ABOUT THIS EXERCISE:
Give the listing again word for word, excluding the pictures it contains.

_ _ _ _

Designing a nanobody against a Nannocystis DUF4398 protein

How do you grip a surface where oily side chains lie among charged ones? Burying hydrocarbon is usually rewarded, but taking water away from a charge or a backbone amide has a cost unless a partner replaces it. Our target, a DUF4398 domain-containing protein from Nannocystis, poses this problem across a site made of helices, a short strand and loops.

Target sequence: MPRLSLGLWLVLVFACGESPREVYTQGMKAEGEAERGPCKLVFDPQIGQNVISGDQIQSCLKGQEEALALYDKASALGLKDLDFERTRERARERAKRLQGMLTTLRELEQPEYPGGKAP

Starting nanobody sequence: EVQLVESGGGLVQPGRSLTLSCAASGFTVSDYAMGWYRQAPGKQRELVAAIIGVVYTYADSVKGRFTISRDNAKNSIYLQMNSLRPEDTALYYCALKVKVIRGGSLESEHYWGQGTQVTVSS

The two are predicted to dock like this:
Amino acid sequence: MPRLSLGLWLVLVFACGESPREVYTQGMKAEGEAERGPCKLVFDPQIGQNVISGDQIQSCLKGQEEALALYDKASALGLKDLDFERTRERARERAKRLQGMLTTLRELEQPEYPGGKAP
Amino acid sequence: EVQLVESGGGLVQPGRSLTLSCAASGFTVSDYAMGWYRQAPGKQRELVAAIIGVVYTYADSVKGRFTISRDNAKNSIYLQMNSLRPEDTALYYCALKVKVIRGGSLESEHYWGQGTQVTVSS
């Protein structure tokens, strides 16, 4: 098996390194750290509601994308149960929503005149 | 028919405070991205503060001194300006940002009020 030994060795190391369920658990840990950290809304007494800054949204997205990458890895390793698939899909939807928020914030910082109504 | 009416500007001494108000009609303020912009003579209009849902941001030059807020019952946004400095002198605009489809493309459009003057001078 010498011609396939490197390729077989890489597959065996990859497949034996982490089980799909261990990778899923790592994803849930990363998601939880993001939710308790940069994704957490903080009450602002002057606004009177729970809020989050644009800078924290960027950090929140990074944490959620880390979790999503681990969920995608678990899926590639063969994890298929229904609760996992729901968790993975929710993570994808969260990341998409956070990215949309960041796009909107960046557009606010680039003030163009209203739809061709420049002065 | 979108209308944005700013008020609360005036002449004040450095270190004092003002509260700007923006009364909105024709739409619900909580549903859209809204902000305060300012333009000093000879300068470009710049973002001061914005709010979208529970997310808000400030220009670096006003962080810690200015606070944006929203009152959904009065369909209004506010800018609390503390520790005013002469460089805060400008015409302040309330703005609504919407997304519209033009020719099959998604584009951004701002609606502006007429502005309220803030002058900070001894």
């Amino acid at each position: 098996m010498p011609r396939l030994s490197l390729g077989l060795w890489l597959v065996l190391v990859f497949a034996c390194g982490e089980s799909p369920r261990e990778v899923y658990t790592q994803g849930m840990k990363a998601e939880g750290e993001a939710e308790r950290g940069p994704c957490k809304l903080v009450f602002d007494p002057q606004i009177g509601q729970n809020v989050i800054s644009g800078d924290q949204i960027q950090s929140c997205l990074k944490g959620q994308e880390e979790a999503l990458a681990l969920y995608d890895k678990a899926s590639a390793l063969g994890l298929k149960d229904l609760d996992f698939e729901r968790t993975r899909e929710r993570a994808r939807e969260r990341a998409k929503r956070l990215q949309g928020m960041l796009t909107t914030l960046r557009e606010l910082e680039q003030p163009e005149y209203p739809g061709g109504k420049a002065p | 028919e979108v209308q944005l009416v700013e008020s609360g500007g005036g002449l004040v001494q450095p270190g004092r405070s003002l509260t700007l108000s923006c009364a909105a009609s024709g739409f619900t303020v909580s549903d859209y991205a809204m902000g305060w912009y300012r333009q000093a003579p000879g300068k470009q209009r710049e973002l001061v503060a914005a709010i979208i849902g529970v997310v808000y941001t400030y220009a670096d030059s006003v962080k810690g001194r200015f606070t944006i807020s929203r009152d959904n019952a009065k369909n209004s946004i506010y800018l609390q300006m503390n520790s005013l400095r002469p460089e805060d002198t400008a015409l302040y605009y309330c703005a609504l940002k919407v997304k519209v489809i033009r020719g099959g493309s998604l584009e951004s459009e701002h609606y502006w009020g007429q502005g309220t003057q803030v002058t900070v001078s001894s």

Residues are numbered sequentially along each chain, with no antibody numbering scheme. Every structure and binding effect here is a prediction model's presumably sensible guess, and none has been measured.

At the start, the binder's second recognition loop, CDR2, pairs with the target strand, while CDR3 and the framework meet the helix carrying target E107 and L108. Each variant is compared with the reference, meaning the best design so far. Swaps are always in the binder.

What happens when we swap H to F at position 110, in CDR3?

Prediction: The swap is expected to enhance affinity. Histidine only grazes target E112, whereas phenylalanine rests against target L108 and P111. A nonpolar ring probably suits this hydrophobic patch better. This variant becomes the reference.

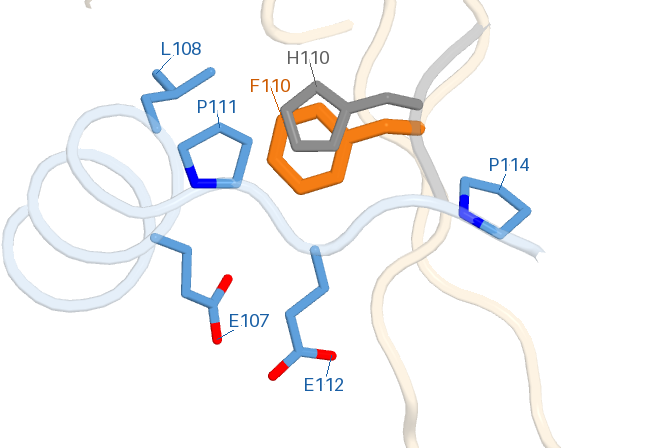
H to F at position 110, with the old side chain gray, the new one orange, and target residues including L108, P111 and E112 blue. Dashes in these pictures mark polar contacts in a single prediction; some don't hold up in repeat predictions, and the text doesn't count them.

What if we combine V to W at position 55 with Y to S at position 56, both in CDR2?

_ _ _ _

REPLY TO THE EXERCISE:
Designing a nanobody against a Nannocystis DUF4398 protein

How do you grip a surface where oily side chains lie among charged ones? Burying hydrocarbon is usually rewarded, but taking water away from a charge or a backbone amide has a cost unless a partner replaces it. Our target, a DUF4398 domain-containing protein from Nannocystis, poses this problem across a site made of helices, a short strand and loops.

Target sequence: MPRLSLGLWLVLVFACGESPREVYTQGMKAEGEAERGPCKLVFDPQIGQNVISGDQIQSCLKGQEEALALYDKASALGLKDLDFERTRERARERAKRLQGMLTTLRELEQPEYPGGKAP

Starting nanobody sequence: EVQLVESGGGLVQPGRSLTLSCAASGFTVSDYAMGWYRQAPGKQRELVAAIIGVVYTYADSVKGRFTISRDNAKNSIYLQMNSLRPEDTALYYCALKVKVIRGGSLESEHYWGQGTQVTVSS

The two are predicted to dock like this:
Amino acid sequence: MPRLSLGLWLVLVFACGESPREVYTQGMKAEGEAERGPCKLVFDPQIGQNVISGDQIQSCLKGQEEALALYDKASALGLKDLDFERTRERARERAKRLQGMLTTLRELEQPEYPGGKAP
Amino acid sequence: EVQLVESGGGLVQPGRSLTLSCAASGFTVSDYAMGWYRQAPGKQRELVAAIIGVVYTYADSVKGRFTISRDNAKNSIYLQMNSLRPEDTALYYCALKVKVIRGGSLESEHYWGQGTQVTVSS
């Protein structure tokens, strides 16, 4: 098996390194750290509601994308149960929503005149 | 028919405070991205503060001194300006940002009020 030994060795190391369920658990840990950290809304007494800054949204997205990458890895390793698939899909939807928020914030910082109504 | 009416500007001494108000009609303020912009003579209009849902941001030059807020019952946004400095002198605009489809493309459009003057001078 010498011609396939490197390729077989890489597959065996990859497949034996982490089980799909261990990778899923790592994803849930990363998601939880993001939710308790940069994704957490903080009450602002002057606004009177729970809020989050644009800078924290960027950090929140990074944490959620880390979790999503681990969920995608678990899926590639063969994890298929229904609760996992729901968790993975929710993570994808969260990341998409956070990215949309960041796009909107960046557009606010680039003030163009209203739809061709420049002065 | 979108209308944005700013008020609360005036002449004040450095270190004092003002509260700007923006009364909105024709739409619900909580549903859209809204902000305060300012333009000093000879300068470009710049973002001061914005709010979208529970997310808000400030220009670096006003962080810690200015606070944006929203009152959904009065369909209004506010800018609390503390520790005013002469460089805060400008015409302040309330703005609504919407997304519209033009020719099959998604584009951004701002609606502006007429502005309220803030002058900070001894």
């Amino acid at each position: 098996m010498p011609r396939l030994s490197l390729g077989l060795w890489l597959v065996l190391v990859f497949a034996c390194g982490e089980s799909p369920r261990e990778v899923y658990t790592q994803g849930m840990k990363a998601e939880g750290e993001a939710e308790r950290g940069p994704c957490k809304l903080v009450f602002d007494p002057q606004i009177g509601q729970n809020v989050i800054s644009g800078d924290q949204i960027q950090s929140c997205l990074k944490g959620q994308e880390e979790a999503l990458a681990l969920y995608d890895k678990a899926s590639a390793l063969g994890l298929k149960d229904l609760d996992f698939e729901r968790t993975r899909e929710r993570a994808r939807e969260r990341a998409k929503r956070l990215q949309g928020m960041l796009t909107t914030l960046r557009e606010l910082e680039q003030p163009e005149y209203p739809g061709g109504k420049a002065p | 028919e979108v209308q944005l009416v700013e008020s609360g500007g005036g002449l004040v001494q450095p270190g004092r405070s003002l509260t700007l108000s923006c009364a909105a009609s024709g739409f619900t303020v909580s549903d859209y991205a809204m902000g305060w912009y300012r333009q000093a003579p000879g300068k470009q209009r710049e973002l001061v503060a914005a709010i979208i849902g529970v997310v808000y941001t400030y220009a670096d030059s006003v962080k810690g001194r200015f606070t944006i807020s929203r009152d959904n019952a009065k369909n209004s946004i506010y800018l609390q300006m503390n520790s005013l400095r002469p460089e805060d002198t400008a015409l302040y605009y309330c703005a609504l940002k919407v997304k519209v489809i033009r020719g099959g493309s998604l584009e951004s459009e701002h609606y502006w009020g007429q502005g309220t003057q803030v002058t900070v001078s001894s």

Residues are numbered sequentially along each chain, with no antibody numbering scheme. Every structure and binding effect here is a prediction model's presumably sensible guess, and none has been measured.

At the start, the binder's second recognition loop, CDR2, pairs with the target strand, while CDR3 and the framework meet the helix carrying target E107 and L108. Each variant is compared with the reference, meaning the best design so far. Swaps are always in the binder.

What happens when we swap H to F at position 110, in CDR3?

Prediction: The swap is expected to enhance affinity. Histidine only grazes target E112, whereas phenylalanine rests against target L108 and P111. A nonpolar ring probably suits this hydrophobic patch better. This variant becomes the reference.

H to F at position 110, with the old side chain gray, the new one orange, and target residues including L108, P111 and E112 blue. Dashes in these pictures mark polar contacts in a single prediction; some don't hold up in repeat predictions, and the text doesn't count them.

What if we combine V to W at position 55 with Y to S at position 56, both in CDR2?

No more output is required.